デビュー30周年を迎えたシンガーソングライターの小島麻由美。1990年代の音楽シーンにオールディーズをルーツにした楽曲とともに颯爽と現れ、独自のセンスで音楽シーンに衝撃を与えた彼女だが、公私ともにどのような日々を送ってきたのか。30年の歩みを振り返ってもらった。
90年代の渋谷系との接触
──先日も、フェス(パンと音楽とアンティーク)に出演されるなど、30周年を迎えて活動が活発になってきていますね。
小島麻由美(以下同) そうですね、パン屋さんがいっぱい出店している素敵なフェスでした。私はパン食べませんでしたが……。
──パン、お嫌いですか?
えっ! どうしてパン苦手って知ってるんですか?
──話の流れ的に……。
美味しいんですけど、食べ終わるとだんだん胸焼けしてくるんですよ。だからあまり食べないですね。グルテンとか、何か体質に合わないのかもしれませんが。だから、食べるときは胸焼けも覚悟の上で食べてますね!
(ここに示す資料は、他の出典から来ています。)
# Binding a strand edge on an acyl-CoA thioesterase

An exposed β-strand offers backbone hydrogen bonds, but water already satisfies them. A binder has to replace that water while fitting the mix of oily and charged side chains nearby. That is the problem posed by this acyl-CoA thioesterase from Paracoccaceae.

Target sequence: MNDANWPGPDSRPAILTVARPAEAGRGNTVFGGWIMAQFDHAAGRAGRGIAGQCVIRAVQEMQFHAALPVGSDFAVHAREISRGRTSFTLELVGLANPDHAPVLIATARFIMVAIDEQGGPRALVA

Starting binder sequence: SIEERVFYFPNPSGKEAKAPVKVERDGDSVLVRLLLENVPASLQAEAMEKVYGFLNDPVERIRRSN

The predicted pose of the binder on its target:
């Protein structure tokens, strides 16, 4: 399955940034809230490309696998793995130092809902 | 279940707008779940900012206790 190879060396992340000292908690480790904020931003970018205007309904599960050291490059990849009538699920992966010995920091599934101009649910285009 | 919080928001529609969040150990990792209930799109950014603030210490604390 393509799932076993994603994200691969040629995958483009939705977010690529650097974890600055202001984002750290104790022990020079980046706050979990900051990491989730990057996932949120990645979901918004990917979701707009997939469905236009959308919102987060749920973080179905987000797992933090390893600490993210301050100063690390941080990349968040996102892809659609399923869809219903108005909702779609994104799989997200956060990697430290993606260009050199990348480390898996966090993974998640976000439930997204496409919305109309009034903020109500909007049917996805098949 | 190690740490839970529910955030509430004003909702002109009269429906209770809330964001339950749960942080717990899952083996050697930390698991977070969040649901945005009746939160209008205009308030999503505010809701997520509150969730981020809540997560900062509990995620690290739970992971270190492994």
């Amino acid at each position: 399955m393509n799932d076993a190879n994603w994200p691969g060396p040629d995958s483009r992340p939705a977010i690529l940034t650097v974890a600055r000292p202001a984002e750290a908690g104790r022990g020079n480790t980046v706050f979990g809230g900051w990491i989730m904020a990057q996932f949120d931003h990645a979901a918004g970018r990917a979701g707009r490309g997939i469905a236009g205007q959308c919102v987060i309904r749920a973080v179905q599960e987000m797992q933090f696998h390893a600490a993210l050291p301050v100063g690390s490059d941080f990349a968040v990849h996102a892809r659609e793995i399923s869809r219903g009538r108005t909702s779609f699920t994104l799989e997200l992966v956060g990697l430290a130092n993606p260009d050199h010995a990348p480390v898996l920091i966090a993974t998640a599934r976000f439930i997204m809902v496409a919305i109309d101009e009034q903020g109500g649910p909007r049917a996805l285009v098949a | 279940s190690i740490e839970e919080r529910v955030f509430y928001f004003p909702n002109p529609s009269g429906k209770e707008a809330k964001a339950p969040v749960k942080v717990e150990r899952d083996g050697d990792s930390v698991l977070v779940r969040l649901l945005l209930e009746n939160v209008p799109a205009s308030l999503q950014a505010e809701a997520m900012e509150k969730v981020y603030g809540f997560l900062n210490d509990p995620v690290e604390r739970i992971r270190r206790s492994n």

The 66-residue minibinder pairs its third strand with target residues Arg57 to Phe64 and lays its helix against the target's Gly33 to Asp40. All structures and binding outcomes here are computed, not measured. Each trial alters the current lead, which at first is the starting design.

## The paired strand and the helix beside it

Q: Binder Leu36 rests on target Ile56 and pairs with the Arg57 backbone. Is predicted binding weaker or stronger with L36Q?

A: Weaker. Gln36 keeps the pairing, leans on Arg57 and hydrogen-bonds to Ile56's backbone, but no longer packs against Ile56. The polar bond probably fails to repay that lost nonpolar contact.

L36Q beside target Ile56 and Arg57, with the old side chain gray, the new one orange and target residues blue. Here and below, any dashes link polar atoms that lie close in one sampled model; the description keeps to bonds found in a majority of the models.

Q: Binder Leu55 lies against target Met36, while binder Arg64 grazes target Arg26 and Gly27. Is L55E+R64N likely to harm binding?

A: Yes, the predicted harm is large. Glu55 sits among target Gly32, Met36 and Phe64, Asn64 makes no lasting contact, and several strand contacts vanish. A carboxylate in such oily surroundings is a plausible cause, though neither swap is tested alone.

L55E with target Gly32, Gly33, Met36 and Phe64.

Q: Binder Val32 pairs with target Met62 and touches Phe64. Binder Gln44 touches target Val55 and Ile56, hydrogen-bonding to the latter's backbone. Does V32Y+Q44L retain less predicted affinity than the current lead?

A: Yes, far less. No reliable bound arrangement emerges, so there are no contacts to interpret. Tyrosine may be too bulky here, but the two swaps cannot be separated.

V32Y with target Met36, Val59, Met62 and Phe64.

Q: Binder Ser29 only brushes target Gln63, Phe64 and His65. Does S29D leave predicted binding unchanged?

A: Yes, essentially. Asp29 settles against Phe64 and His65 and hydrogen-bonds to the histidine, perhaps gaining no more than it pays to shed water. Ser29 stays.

──そうなんですね……。デビュー30年という節目について、どのように感じていますか?
非常に濃い、いろいろあったなあ〜っていう気持ちですね。デビューした頃の私は、そんなに音楽に詳しくなくて。1000円で売っているような、オールディーズのベストCDみたいなのありますよね? ああいう音楽しか知らなくて、レコード会社に通うようになってから、いろんな人に音楽を教えてもらったんです。
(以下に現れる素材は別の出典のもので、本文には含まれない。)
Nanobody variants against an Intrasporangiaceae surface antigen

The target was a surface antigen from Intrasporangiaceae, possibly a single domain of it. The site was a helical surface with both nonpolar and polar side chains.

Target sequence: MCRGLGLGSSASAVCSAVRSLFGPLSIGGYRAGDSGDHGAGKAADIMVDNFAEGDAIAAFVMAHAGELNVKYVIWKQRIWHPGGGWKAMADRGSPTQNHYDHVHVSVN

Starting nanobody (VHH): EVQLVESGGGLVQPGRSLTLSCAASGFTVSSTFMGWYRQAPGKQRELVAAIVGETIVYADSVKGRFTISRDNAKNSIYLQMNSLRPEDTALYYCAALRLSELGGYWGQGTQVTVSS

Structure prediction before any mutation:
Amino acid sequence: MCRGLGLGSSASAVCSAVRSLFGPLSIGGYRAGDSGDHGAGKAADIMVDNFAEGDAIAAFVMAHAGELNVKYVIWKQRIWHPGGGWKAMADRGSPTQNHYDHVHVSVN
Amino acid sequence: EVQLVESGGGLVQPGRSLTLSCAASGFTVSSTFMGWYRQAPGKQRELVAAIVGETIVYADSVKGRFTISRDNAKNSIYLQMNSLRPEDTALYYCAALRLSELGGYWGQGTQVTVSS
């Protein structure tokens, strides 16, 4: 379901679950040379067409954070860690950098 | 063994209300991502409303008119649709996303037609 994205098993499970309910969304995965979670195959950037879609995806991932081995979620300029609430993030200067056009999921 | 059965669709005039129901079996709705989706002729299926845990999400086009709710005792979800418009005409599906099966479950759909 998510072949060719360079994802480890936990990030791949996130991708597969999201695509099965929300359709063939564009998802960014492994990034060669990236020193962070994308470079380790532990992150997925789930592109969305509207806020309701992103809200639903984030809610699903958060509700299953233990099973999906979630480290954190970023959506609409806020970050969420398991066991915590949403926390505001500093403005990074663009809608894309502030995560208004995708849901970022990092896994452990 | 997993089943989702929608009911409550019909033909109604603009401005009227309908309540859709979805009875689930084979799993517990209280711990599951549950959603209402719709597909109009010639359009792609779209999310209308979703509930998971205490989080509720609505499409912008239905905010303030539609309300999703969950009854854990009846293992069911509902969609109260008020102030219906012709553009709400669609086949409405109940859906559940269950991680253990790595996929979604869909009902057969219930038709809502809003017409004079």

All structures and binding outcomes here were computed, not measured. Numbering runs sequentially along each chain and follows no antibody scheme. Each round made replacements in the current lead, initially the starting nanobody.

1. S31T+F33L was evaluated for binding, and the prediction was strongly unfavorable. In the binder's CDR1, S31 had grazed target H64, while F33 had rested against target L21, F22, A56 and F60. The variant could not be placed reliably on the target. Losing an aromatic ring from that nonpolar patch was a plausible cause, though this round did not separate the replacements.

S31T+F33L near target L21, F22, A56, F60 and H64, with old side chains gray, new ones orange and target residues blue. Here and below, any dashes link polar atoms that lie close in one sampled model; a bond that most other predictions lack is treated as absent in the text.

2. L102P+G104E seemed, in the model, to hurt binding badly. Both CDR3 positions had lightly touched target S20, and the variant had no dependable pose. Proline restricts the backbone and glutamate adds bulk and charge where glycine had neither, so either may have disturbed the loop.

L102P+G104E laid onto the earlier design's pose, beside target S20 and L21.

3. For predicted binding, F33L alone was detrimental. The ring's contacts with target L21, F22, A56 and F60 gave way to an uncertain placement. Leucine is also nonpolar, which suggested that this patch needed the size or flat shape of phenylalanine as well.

キャロル・キングとか、ローラ・ニーロとか、デイヴ・ブルーベックとか。こんな素晴らしい音楽があるんだ! って、どんどん吸収していきました。
当時、流行っている音楽だと、ラヴ・タンバリンズとか、渋谷系が好きでした。
──小島さんと渋谷系というと、カジヒデキさんとの共演が有名ですが、スチャダラパーやTOKYO No.1 SOUL SETなど渋谷系周りのラッパーたちとも交流があったそうですね。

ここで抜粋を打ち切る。